▶ Task prompt: In the records below, find the line containing "A: The target" and print it and every line after it exactly, through the end. Skip pictures.

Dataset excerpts
-- Opening Marker --

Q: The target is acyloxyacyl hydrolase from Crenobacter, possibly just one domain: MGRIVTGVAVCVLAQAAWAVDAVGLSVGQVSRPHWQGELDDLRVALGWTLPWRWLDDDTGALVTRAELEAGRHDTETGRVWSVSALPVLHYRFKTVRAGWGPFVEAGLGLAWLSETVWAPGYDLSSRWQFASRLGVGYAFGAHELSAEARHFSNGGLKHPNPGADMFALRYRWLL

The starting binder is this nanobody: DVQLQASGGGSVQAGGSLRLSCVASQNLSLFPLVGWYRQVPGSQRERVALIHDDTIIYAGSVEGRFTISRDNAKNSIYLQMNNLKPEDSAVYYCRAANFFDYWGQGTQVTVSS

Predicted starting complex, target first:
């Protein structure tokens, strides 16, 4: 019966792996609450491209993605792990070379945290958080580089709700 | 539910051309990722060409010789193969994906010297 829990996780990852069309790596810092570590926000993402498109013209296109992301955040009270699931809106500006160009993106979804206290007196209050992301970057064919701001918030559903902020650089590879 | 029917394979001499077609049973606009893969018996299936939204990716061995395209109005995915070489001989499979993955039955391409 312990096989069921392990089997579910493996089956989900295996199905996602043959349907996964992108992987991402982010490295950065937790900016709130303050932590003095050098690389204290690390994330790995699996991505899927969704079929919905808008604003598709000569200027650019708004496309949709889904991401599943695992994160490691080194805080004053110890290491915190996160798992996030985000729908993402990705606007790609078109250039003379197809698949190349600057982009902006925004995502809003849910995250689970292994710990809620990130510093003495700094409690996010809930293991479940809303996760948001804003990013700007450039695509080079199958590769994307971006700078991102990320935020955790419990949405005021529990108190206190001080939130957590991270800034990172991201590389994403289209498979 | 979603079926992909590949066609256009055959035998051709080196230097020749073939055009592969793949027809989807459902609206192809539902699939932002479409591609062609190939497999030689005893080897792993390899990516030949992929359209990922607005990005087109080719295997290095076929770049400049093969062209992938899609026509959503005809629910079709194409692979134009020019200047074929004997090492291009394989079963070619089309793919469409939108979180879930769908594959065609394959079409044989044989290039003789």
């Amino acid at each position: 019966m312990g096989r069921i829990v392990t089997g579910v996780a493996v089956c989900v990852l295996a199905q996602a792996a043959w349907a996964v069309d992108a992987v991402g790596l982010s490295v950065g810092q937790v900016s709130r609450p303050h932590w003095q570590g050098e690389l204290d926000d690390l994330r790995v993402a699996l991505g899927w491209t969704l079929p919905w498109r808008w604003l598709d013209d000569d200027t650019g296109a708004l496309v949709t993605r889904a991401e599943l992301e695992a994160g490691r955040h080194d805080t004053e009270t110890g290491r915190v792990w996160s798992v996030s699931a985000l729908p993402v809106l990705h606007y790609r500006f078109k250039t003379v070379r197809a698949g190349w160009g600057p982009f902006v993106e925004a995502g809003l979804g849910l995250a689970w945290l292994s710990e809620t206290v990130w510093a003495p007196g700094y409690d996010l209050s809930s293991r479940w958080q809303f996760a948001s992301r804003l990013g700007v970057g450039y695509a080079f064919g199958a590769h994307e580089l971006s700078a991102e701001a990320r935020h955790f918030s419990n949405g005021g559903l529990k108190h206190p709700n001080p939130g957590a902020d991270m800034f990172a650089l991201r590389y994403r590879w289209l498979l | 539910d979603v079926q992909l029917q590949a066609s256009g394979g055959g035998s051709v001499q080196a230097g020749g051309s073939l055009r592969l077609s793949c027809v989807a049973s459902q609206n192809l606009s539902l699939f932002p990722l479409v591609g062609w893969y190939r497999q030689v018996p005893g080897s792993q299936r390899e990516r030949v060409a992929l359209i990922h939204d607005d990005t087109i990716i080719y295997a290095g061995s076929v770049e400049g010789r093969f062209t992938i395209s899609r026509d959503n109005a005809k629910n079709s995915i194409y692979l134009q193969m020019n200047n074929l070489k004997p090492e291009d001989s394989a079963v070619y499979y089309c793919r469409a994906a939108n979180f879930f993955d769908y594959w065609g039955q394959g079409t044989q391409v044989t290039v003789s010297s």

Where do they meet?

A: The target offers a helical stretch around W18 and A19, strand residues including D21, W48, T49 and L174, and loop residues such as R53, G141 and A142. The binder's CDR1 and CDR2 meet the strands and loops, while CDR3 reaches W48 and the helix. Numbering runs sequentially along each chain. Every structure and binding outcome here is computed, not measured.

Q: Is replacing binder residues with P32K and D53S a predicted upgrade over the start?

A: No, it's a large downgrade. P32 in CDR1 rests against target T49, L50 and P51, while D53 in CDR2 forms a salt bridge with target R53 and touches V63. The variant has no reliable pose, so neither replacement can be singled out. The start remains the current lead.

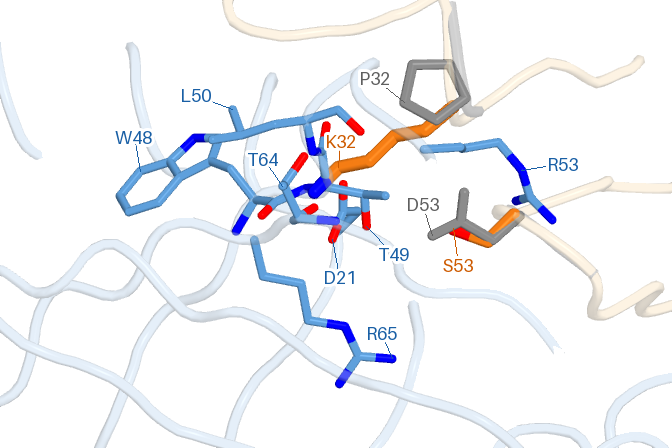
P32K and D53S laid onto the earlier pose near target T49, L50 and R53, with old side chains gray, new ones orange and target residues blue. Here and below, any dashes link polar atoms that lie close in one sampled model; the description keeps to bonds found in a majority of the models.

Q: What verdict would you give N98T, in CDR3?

-- Closing Marker --

▶ Exercise result:
A: The target offers a helical stretch around W18 and A19, strand residues including D21, W48, T49 and L174, and loop residues such as R53, G141 and A142. The binder's CDR1 and CDR2 meet the strands and loops, while CDR3 reaches W48 and the helix. Numbering runs sequentially along each chain. Every structure and binding outcome here is computed, not measured.

Q: Is replacing binder residues with P32K and D53S a predicted upgrade over the start?

A: No, it's a large downgrade. P32 in CDR1 rests against target T49, L50 and P51, while D53 in CDR2 forms a salt bridge with target R53 and touches V63. The variant has no reliable pose, so neither replacement can be singled out. The start remains the current lead.

P32K and D53S laid onto the earlier pose near target T49, L50 and R53, with old side chains gray, new ones orange and target residues blue. Here and below, any dashes link polar atoms that lie close in one sampled model; the description keeps to bonds found in a majority of the models.

Q: What verdict would you give N98T, in CDR3?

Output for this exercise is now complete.